If the panels as such are made of a light reflecting material, such as 
highly polished aluminium or another suitable material, then special panel 
assemblies which define a large surface in the unfolded second state could 
be used to reflect solar light to one specific light receiver in space or 
even on the earth. 
To illustrate schematically the means for driving a panel from the first 
state into the second state two embodiments of an unfolded panel, attached 
to a satellite, are illustrated in FIGS. 6a and 6b. In FIG. 6a the panel 
assembly, as a whole indicated by 72, comprises the panels 72a, 72b, 72c, 
. . . , each by means of hinges connected to each other in the above 
described manner. Torsion elements 74b, 74c extend across the panels 72b, 
72c, . . . , but not across panel 72a (and also not across the outer panel 
at the other end of the series). The panel assembly 72 is through a boom 
71 attached to the body of the satellite 70. Details about the boom 71 and 
the satellite 70 will not be provided because they are not relevant in 
relation to the invention. 
A drive motor 76 is attached to the free sides of the panels 72a and 72b as 
is schematically illustrated in FIG. 6a. The function of the drive motor 
is to rotate the panel 72b in relation to panel 72a along the hinge line 
between both panels. If the panel assembly is in its first state whereby 
all panels are zigzagwise folded together and are positioned on top of 
each other, and the drive motor 76 is activated then panel 72b starts to 
rotate away from panel 72a. Because of the influence of all the various 
torsion rods 74a, 74b, etc., all the other panels start to rotate along 
their various hinge lines as is described above and the panel as a whole 
will start defolding until the desired end situation is obtained. 

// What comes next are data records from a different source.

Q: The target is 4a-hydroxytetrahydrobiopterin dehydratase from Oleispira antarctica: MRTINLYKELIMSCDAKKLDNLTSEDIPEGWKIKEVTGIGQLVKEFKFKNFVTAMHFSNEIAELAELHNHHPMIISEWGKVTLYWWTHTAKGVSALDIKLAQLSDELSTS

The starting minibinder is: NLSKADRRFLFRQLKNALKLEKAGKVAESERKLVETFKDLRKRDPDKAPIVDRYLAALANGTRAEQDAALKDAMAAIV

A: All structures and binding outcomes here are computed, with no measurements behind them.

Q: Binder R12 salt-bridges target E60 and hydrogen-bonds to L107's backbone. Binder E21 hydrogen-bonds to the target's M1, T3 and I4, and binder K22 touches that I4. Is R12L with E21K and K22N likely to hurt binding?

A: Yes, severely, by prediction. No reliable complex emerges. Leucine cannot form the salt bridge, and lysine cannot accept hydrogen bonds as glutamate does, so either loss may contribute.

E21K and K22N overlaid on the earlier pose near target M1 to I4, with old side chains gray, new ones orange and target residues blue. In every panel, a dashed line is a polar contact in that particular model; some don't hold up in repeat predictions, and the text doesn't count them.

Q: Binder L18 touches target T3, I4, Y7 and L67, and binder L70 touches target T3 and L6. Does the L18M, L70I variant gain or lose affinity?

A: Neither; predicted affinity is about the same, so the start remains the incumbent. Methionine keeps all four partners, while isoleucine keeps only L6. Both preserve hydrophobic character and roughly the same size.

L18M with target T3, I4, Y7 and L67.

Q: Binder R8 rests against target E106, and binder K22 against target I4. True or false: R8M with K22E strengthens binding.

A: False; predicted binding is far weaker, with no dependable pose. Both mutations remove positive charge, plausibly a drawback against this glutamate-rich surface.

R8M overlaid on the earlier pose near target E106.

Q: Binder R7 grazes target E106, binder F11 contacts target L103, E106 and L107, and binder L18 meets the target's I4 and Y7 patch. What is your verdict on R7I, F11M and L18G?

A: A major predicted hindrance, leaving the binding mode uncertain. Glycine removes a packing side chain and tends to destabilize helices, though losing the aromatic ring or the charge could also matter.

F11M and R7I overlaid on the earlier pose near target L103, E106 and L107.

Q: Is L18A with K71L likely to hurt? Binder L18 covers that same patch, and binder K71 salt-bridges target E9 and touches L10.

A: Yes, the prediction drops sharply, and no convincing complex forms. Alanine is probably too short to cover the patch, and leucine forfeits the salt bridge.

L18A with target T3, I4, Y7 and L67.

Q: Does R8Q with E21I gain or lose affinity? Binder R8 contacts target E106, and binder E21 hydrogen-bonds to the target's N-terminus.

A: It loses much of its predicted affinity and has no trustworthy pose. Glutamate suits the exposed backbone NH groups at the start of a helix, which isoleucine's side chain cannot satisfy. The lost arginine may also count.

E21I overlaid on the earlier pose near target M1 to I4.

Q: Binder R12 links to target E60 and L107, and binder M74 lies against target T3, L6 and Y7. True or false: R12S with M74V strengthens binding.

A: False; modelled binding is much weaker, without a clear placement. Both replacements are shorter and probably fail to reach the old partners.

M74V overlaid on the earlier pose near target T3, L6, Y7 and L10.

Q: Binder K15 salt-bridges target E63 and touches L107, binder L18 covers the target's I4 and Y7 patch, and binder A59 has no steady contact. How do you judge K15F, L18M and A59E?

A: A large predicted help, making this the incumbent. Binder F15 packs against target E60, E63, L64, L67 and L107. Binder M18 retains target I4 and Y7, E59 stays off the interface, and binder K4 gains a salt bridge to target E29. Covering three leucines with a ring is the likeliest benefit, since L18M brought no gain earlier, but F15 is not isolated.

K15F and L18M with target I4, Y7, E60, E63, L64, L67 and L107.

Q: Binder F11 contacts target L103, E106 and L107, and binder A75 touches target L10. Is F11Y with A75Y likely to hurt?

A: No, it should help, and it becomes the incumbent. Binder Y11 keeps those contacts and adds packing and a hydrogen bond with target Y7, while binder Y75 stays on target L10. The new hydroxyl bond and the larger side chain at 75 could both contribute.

Another way of driving the package from the folded first state into the 
unfolded second state is illustrated in FIG. 6b. In this figure the same 
components 70, 71, 72, 72a, 72b, 72c, . . . , and 74a, 74b, . . . , are 
illustrated. In this figure there is a further tension rod extending 
across panel 72a. The end of this torsion rod 74a positioned on the hinge 
line between panels 72a and 72b is attached as described above. The other 
end is attached to the shaft of a drive motor 78. The house of said drive 
motor 73 is attached to the panel 72a. By rotating the shaft of the drive 
motor 78 a rotational force will act on the attached end of the torsional 
shaft, which rotational force will be transmitted to the other end with 
the result that the panels 72a and 72b will start folding or defolding 
(dependent on the rotational direction of the drive motor 78). It will be 
clear that, because of the influence of the further torsion elements, the 
whole panel assembly will start folding or defolding. 
In all the above illustrated and discussed embodiments it was assumed that 
the torsion element consists of a tube, wire or rod of a resilient and 
torsionstiff material. However, instead of such a rod also a combination 
of stiff and non-resilient rods, interconnected by means of homokinetic 
couplings can be used. Such a combination is schematically illustrated in 
FIG. 7. Therein three stiff and unbendable rods 80, 82, and 84 are 
illustrated interconnected by two homokinetic couplings 86 and 88. As such 
the homokinetic coupling is considered as generally known and no further 
details thereof will be provided. A combination as illustrated in FIG. 7 
will fulfill the same function as a flexible and torsionally stiff tension 
rod, tube or wire as assumed in the previous figures.